比如湖南新化人控制著全國6萬多家文印店,福建人控制著北美五萬多家中餐館,浙江海寧控制著全球的貂皮大衣的生產,浙江桐廬人控制著未來中國的所有快遞行業。
你只要深入了解國內的每個行業,就會發現每一個產業鏈的核心都是由某一個地方的某一個族群把控進而形成壟斷的。
這是典型的華人做生意的方式。不論你喜不喜歡這種方式,他就是這么客觀存在的。
所以啊,林洛這種底層奮斗上來的人,是既討厭這種抱團的做生意形式,可干到一定地步的時候,又渴望抱團形成壟斷的是自己。
尤其是在有機會挑戰一個行業的龐然大物的時候,這種渴望就越發激進。
現在林洛覺的自己和國旅的情況就是,雙方的心思都很明顯,彼此看對方的眼神都是,要不是你也有點背景,老子早就弄死你了。
由此可見很多時候,一些拿不到臺面上來說的事情,確實有很大的現實意義的。
比如背景這個東西,他沒有辦法提供給你徇私枉法的本錢,但是卻能給你提供一個公平公正競爭的機會。

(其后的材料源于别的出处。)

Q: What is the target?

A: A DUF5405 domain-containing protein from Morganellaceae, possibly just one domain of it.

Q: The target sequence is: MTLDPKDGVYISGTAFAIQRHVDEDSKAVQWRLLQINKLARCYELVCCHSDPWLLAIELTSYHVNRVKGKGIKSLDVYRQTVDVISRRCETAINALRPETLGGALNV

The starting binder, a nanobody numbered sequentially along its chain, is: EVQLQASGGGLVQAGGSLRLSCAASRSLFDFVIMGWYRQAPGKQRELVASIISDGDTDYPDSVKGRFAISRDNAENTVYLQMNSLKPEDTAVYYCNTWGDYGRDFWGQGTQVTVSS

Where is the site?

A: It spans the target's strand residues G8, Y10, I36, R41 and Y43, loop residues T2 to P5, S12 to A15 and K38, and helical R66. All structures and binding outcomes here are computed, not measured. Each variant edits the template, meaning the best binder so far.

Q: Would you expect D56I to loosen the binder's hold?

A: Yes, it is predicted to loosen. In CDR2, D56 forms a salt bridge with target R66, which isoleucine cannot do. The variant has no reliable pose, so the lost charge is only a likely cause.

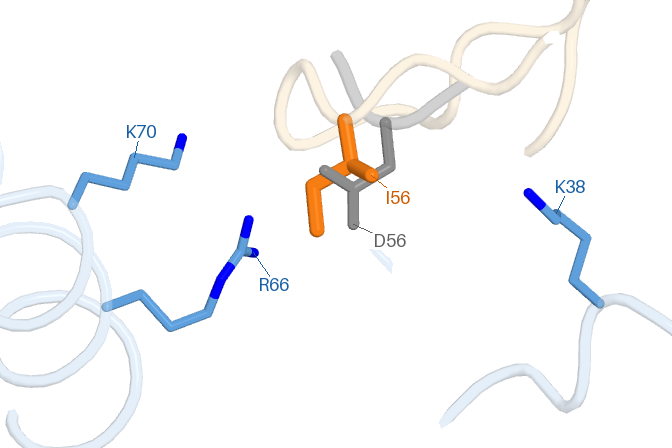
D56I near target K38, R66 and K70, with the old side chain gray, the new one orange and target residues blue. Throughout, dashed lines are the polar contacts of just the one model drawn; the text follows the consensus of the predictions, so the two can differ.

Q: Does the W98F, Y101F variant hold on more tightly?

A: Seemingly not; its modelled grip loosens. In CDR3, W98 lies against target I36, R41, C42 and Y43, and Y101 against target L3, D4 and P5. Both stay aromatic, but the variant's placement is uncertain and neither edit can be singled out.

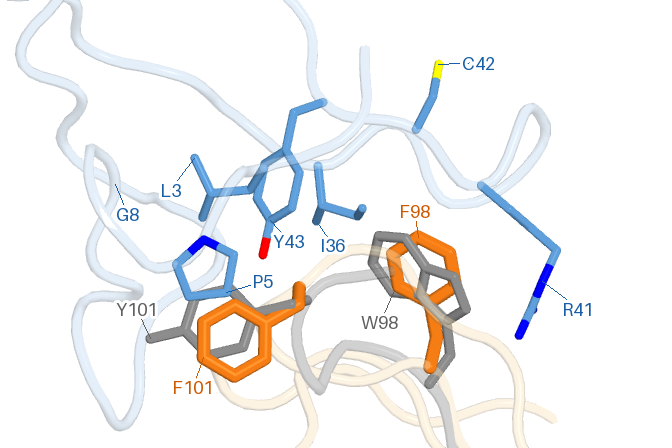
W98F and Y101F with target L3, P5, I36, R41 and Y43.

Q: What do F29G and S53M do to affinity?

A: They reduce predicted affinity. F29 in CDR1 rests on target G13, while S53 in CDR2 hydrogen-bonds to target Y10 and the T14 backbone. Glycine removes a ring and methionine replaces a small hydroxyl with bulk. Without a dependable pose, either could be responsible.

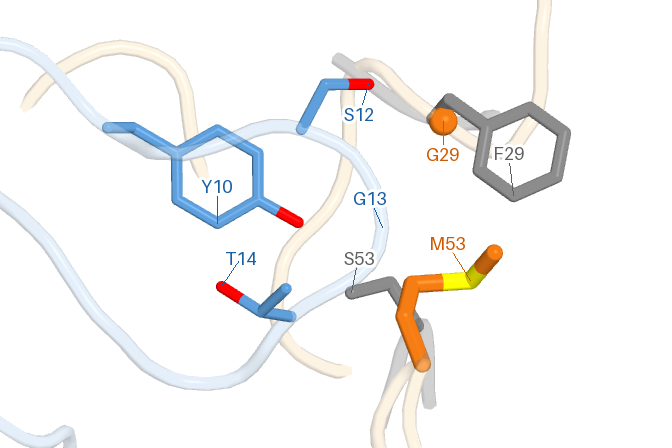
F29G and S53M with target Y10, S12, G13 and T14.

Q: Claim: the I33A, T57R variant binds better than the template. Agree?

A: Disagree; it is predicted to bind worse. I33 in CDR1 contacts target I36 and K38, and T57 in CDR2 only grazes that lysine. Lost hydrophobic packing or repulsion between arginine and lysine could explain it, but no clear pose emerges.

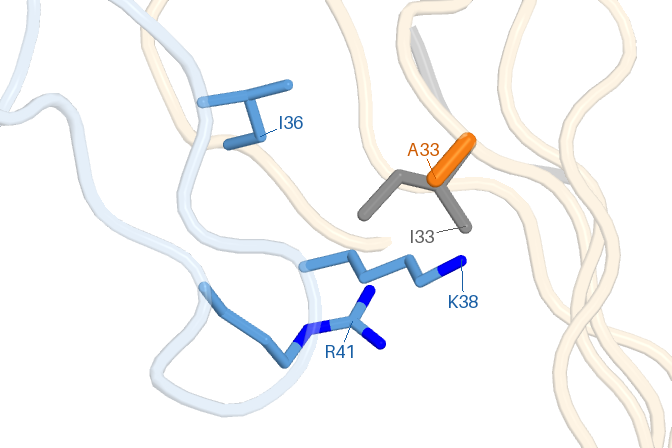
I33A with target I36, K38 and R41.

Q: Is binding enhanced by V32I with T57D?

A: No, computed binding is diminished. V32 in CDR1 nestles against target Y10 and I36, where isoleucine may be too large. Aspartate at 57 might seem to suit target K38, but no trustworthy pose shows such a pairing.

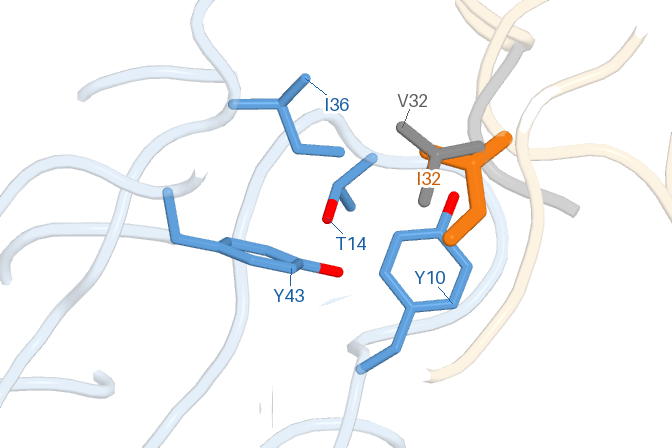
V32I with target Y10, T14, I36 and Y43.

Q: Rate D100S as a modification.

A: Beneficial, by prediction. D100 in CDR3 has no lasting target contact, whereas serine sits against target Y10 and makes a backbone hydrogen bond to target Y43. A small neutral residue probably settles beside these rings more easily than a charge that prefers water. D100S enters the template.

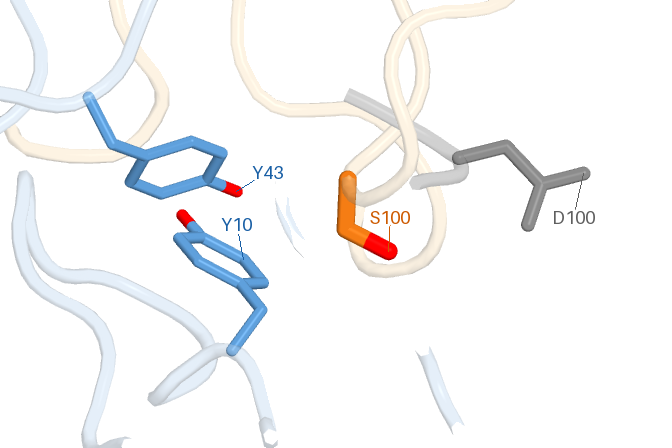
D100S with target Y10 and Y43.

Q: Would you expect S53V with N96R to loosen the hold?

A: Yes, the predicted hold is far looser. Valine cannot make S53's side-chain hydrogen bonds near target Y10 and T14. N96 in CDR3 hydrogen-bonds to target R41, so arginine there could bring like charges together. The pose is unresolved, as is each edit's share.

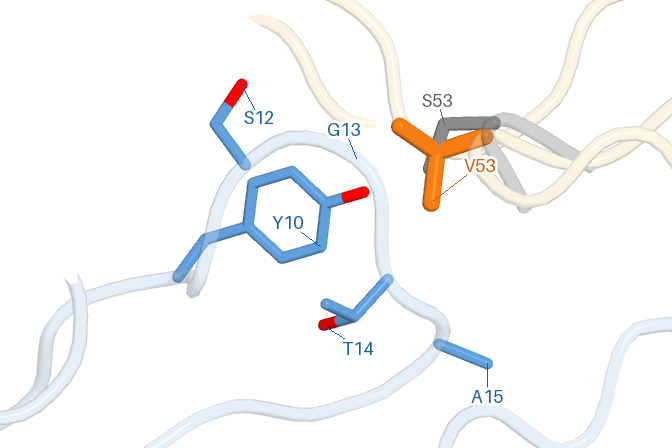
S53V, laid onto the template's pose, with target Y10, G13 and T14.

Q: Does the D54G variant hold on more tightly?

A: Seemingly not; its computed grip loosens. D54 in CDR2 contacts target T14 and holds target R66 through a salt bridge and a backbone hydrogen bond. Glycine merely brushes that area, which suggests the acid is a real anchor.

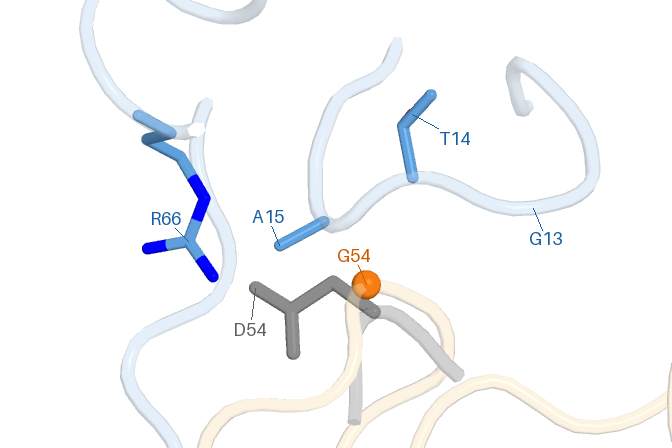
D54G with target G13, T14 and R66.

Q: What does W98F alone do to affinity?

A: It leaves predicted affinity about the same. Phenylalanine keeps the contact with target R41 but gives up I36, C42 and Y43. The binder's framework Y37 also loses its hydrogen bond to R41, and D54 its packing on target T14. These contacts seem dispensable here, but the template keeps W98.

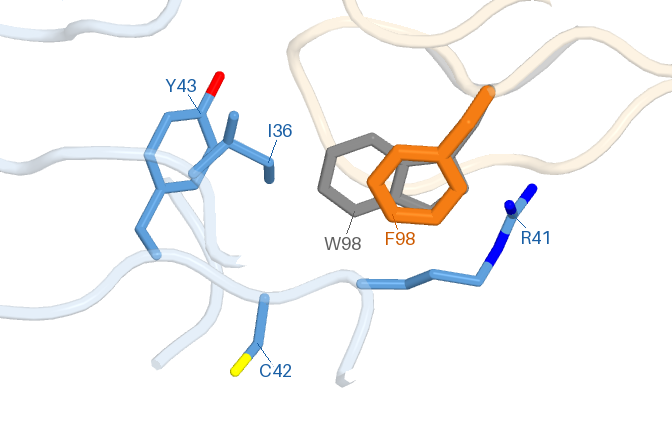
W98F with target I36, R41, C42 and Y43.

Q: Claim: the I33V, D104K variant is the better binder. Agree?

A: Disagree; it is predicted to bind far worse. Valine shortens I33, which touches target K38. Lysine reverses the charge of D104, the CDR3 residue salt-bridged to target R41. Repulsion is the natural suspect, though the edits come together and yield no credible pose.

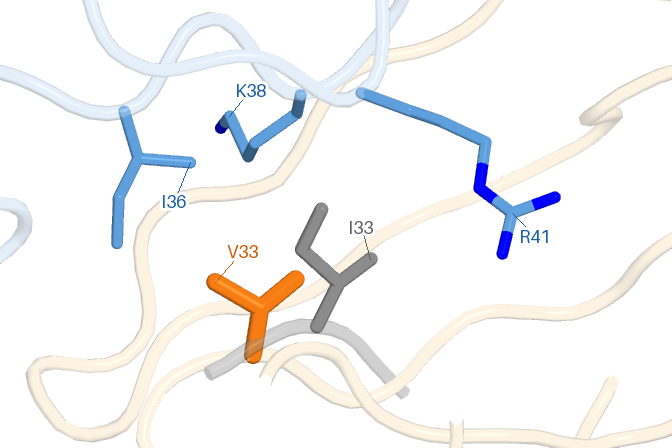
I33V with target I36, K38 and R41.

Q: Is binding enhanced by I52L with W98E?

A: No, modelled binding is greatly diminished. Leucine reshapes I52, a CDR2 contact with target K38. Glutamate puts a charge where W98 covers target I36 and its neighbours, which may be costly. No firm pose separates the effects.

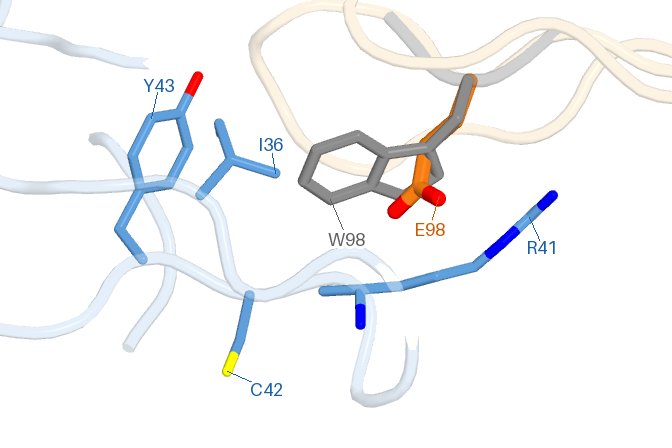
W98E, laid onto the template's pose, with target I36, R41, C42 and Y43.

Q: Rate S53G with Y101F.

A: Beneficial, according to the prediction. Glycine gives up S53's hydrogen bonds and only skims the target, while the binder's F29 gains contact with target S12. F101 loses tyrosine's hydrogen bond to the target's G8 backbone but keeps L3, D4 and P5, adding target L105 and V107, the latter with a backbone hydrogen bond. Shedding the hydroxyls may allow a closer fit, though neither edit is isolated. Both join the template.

大家的盤外招既然都在一個相對溫和的可控范圍內,剩下的真的就是彼此商業上的本事了。
這個也是國旅很不甘心的主要原因,因為原本依仗他們賞飯吃的幾個毛頭小子,怎么一下子大魚大肉的吃上了不說,還不給我一口湯喝。
換你是國旅,你心里也不舒服。
這心里不舒服了,自己還是個大人物,自然是要找人想辦法了。
然后國旅發現以往的辦法全都沒辦法了,這也就明白了這三個小伙子可不是三大口袋罪能收拾的小子,那就需要坐下好好談談了。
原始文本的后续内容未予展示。